§ Records:
┏━━

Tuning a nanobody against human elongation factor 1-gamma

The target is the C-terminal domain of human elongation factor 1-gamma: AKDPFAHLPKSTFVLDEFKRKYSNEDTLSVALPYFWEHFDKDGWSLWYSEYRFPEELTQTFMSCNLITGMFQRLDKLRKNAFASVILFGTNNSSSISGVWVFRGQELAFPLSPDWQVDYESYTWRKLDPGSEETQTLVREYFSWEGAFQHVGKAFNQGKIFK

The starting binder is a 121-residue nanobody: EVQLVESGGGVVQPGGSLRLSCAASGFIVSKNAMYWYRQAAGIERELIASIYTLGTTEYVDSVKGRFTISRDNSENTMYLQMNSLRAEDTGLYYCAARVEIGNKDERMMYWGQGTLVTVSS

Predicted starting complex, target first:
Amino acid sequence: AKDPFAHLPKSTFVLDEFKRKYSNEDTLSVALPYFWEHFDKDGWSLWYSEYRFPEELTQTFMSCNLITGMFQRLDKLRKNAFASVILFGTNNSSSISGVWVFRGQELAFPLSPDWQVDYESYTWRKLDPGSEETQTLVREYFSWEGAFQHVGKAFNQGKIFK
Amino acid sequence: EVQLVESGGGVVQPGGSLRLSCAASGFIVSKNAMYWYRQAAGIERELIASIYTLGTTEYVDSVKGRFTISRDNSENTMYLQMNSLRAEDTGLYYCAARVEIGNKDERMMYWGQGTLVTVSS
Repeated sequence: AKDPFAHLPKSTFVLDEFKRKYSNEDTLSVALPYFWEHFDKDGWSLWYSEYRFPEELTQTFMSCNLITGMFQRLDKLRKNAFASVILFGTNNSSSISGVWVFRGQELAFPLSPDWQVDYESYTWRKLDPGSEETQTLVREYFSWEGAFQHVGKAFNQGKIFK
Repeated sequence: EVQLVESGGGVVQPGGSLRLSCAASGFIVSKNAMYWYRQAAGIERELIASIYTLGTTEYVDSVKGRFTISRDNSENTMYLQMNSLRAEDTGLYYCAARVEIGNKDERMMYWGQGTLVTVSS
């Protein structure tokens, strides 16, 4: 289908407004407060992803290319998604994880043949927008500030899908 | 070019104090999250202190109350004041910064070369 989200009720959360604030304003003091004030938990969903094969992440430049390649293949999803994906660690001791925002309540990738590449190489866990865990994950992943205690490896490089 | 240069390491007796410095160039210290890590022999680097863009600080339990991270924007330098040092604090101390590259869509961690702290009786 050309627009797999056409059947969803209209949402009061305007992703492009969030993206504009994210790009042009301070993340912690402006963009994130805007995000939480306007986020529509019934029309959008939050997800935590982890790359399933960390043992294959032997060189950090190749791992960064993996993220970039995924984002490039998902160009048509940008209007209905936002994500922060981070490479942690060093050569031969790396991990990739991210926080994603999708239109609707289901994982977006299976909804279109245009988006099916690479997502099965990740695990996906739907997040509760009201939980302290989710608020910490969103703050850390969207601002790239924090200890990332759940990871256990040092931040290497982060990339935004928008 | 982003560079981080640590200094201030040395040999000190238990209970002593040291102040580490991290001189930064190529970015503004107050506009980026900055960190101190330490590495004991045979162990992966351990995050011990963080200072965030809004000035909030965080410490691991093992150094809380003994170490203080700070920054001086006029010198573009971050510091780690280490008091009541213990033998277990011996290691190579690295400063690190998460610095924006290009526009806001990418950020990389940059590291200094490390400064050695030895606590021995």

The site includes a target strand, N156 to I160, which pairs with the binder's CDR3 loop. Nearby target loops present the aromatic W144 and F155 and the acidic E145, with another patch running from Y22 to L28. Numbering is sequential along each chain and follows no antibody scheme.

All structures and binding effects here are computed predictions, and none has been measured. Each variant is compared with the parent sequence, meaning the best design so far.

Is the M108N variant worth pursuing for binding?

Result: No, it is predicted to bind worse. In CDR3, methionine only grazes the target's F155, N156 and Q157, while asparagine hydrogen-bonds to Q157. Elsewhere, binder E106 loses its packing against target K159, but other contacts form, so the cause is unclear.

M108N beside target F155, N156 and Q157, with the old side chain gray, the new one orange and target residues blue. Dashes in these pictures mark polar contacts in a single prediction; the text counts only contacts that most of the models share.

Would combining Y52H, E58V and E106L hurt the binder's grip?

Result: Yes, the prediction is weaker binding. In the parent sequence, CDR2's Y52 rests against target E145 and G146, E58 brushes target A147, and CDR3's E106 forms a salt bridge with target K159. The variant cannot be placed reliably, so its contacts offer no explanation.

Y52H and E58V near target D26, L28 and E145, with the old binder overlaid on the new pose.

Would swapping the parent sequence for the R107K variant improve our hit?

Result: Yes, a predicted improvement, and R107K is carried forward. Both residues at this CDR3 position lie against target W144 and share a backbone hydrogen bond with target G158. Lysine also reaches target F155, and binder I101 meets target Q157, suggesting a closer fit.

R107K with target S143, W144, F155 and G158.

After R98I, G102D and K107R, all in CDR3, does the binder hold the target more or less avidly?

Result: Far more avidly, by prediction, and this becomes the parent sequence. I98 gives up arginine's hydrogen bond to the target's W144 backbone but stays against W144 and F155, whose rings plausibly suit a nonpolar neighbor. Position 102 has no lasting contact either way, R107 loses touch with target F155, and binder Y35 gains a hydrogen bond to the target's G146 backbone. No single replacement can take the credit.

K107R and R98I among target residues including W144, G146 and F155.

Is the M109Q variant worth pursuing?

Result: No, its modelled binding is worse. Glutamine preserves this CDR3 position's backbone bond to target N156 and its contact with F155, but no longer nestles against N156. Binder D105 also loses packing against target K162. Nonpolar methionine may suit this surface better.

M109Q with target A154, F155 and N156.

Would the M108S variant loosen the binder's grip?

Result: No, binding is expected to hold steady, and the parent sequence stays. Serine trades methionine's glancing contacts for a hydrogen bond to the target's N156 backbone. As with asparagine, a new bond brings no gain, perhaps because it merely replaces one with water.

┗━━
┏━━

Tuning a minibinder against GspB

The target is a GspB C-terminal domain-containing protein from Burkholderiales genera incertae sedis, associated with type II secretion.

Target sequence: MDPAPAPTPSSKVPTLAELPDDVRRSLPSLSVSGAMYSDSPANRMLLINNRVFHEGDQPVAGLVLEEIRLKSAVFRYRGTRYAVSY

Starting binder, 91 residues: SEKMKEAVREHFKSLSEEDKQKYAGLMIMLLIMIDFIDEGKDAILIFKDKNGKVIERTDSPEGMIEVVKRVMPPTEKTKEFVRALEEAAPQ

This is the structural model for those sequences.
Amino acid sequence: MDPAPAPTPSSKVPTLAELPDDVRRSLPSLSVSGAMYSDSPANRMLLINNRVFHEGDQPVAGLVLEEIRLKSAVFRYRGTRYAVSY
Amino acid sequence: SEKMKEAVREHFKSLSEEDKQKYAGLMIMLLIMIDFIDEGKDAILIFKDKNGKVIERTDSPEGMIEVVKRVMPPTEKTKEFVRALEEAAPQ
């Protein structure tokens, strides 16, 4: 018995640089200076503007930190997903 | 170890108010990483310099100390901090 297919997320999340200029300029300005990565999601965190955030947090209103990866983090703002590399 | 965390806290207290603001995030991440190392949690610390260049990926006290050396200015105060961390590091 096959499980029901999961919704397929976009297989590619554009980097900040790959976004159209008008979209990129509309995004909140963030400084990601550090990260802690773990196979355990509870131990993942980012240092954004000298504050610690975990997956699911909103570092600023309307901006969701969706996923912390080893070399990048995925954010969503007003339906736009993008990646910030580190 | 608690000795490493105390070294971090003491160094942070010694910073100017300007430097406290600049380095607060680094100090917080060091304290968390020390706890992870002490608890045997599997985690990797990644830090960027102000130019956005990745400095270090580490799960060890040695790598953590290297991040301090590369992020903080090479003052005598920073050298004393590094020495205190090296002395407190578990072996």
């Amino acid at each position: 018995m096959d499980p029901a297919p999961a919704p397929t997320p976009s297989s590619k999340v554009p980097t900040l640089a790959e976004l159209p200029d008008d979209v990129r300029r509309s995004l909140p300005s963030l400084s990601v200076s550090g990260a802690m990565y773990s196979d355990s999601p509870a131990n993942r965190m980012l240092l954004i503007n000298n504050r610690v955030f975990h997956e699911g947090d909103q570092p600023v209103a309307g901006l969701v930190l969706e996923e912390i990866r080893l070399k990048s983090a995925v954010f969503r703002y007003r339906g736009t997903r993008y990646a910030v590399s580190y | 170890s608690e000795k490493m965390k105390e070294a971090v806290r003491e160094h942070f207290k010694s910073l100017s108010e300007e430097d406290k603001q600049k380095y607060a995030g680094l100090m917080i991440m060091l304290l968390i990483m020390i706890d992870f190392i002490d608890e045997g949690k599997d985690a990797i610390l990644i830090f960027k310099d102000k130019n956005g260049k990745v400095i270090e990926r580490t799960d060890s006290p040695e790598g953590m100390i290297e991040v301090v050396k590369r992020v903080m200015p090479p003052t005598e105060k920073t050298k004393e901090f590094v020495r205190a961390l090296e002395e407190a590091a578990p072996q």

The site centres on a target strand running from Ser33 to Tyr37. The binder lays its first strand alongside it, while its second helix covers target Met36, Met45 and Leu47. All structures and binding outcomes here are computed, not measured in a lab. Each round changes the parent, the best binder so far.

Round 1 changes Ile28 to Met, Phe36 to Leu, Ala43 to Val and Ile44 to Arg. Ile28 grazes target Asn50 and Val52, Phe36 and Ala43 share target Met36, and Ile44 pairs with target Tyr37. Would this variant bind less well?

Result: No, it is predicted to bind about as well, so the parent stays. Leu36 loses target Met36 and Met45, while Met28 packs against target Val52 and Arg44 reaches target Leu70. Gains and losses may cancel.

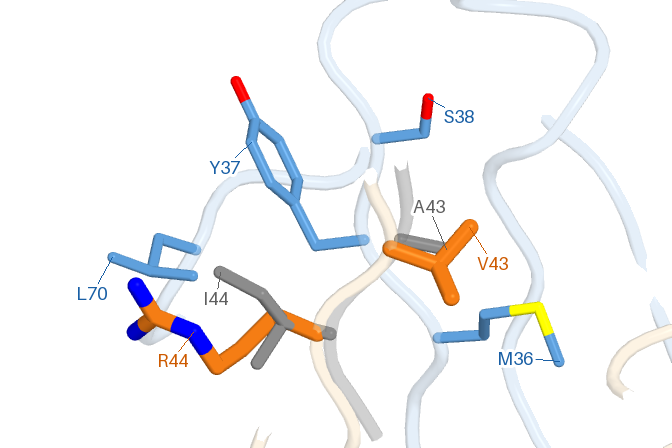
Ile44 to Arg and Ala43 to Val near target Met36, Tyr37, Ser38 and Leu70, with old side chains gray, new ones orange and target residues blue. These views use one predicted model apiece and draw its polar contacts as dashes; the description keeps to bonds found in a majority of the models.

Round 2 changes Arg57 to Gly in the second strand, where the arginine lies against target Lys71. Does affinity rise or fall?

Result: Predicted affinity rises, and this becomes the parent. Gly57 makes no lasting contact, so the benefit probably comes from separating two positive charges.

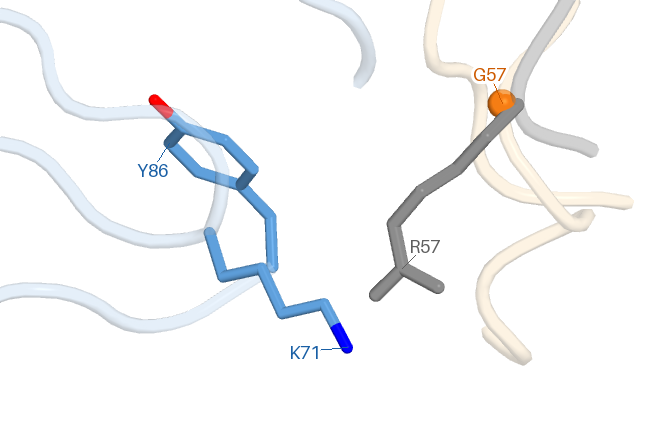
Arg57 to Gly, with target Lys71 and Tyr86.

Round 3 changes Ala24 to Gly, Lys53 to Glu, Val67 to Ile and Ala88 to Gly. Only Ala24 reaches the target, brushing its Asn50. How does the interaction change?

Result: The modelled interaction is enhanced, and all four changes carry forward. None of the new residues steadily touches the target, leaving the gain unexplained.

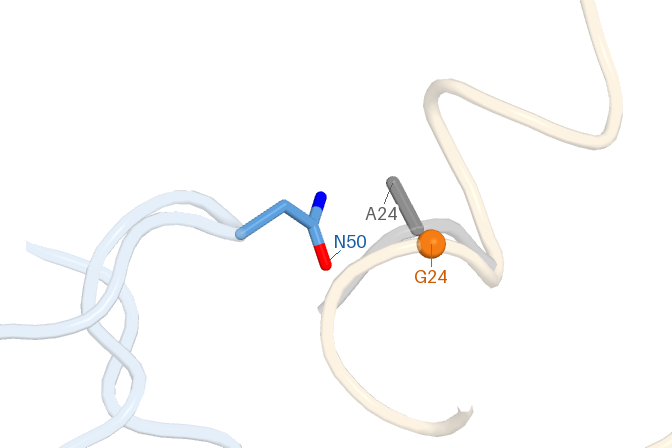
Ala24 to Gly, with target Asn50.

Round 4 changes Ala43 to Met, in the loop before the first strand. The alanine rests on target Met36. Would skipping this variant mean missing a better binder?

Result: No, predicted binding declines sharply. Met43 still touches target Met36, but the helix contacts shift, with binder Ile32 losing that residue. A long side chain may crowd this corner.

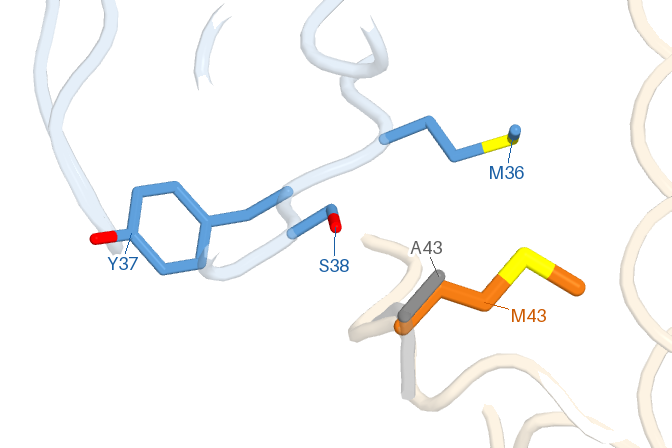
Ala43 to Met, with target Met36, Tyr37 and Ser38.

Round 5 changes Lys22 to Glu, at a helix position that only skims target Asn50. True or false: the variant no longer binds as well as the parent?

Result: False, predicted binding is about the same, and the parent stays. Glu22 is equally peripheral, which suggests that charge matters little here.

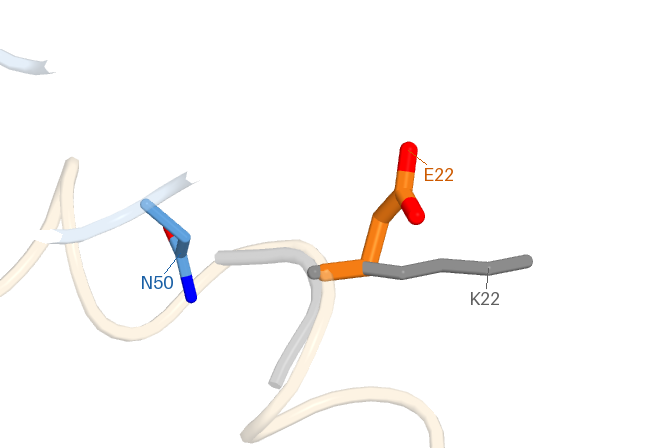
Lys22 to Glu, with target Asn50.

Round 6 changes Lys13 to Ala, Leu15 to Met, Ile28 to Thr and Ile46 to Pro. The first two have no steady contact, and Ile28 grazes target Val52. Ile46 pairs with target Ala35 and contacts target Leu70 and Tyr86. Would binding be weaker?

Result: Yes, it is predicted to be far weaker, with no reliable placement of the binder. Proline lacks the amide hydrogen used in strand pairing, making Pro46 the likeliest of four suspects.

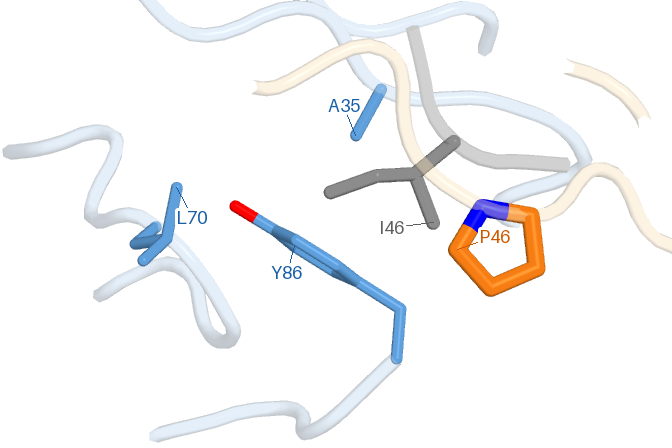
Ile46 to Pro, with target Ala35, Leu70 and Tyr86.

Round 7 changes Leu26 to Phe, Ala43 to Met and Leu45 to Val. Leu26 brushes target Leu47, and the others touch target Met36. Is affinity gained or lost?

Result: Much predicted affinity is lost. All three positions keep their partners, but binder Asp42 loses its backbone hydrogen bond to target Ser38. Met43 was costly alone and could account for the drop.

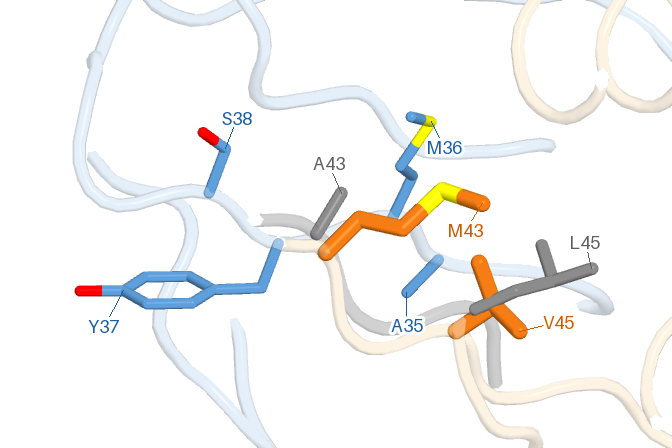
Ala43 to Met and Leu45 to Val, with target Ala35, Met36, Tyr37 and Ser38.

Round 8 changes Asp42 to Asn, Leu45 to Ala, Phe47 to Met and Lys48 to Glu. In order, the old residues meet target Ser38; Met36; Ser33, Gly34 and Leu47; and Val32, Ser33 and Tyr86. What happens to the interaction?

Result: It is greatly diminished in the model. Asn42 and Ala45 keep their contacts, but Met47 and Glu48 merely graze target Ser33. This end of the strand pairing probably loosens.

┗━━
┏━━

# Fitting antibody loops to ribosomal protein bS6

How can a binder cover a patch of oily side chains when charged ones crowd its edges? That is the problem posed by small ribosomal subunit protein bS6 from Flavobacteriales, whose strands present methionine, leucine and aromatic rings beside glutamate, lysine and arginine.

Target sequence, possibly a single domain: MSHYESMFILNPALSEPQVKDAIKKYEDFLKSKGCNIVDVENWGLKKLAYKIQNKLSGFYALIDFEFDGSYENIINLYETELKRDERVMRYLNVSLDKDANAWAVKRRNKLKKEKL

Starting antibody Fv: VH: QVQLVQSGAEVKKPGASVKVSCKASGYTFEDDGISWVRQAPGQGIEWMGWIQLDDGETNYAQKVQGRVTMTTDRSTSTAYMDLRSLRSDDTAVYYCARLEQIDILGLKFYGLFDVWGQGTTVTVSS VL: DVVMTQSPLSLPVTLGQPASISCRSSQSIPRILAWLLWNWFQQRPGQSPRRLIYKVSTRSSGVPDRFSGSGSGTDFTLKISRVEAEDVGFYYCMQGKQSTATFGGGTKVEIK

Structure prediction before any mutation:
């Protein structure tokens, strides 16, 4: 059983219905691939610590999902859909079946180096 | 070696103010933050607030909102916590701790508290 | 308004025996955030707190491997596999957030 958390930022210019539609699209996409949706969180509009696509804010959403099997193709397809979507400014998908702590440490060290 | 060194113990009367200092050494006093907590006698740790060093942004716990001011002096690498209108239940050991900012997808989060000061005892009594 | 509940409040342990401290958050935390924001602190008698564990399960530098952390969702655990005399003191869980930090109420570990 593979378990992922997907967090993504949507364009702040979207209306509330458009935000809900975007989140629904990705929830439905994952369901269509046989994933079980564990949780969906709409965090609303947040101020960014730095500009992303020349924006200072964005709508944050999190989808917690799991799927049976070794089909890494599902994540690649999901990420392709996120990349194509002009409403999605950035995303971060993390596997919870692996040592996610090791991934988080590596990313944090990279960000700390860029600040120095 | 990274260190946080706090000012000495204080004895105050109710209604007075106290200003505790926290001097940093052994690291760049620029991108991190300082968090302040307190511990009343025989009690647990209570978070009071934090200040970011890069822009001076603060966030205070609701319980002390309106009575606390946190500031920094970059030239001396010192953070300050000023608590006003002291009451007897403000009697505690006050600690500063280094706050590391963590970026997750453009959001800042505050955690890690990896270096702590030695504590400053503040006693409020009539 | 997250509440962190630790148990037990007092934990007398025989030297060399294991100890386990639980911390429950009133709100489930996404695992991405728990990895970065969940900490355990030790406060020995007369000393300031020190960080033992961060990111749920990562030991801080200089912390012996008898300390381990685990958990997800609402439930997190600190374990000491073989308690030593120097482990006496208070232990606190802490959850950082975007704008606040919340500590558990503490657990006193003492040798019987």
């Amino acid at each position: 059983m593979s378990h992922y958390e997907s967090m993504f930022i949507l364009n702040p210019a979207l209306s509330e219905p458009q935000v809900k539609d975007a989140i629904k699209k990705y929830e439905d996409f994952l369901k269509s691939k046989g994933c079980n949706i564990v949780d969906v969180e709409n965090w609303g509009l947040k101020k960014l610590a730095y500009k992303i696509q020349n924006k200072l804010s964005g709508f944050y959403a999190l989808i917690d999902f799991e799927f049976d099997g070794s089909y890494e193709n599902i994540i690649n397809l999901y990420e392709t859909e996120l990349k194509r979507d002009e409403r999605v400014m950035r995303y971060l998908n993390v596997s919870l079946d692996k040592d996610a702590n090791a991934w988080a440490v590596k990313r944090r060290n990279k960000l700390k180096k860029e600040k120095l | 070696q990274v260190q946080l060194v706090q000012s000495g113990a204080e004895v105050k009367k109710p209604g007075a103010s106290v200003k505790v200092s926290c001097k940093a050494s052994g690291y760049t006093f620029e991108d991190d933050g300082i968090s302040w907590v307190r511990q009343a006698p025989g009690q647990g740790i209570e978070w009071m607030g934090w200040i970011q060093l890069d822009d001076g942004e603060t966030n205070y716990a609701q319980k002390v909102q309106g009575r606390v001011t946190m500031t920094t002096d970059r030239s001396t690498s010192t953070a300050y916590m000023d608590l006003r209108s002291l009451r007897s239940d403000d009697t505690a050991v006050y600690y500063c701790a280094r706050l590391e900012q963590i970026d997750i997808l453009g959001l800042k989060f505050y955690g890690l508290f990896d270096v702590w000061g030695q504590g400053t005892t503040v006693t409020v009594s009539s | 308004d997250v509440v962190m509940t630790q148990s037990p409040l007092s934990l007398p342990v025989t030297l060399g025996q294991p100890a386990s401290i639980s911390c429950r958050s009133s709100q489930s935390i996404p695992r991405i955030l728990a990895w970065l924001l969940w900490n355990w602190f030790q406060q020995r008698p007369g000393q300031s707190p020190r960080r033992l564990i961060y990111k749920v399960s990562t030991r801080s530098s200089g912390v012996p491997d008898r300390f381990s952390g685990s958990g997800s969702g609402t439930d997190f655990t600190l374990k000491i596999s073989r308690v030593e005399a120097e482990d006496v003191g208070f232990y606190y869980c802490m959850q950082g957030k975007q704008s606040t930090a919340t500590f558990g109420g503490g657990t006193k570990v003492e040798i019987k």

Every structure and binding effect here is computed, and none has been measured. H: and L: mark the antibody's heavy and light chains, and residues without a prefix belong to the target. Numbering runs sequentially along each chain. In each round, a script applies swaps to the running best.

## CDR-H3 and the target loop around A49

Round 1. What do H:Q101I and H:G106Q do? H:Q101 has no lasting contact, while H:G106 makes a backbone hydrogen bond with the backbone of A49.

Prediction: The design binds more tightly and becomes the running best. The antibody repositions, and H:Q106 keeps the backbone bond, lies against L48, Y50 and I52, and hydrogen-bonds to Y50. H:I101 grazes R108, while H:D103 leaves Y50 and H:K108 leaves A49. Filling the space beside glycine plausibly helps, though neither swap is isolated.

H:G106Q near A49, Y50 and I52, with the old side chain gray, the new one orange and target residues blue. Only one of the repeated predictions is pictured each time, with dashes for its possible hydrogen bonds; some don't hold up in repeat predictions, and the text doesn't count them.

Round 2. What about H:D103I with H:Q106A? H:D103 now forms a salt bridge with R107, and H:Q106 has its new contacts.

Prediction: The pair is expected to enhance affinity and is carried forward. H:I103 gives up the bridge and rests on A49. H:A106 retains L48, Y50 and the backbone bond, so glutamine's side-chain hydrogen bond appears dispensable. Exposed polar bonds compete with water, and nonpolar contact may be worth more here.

┗━━

§ Exercise objective: The string "arginine" marks the lines to return from the material. Copy each one.

§ Task answer:
Result: Far more avidly, by prediction, and this becomes the parent sequence. I98 gives up arginine's hydrogen bond to the target's W144 backbone but stays against W144 and F155, whose rings plausibly suit a nonpolar neighbor. Position 102 has no lasting contact either way, R107 loses touch with target F155, and binder Y35 gains a hydrogen bond to the target's G146 backbone. No single replacement can take the credit.
Round 2 changes Arg57 to Gly in the second strand, where the arginine lies against target Lys71. Does affinity rise or fall?
How can a binder cover a patch of oily side chains when charged ones crowd its edges? That is the problem posed by small ribosomal subunit protein bS6 from Flavobacteriales, whose strands present methionine, leucine and aromatic rings beside glutamate, lysine and arginine.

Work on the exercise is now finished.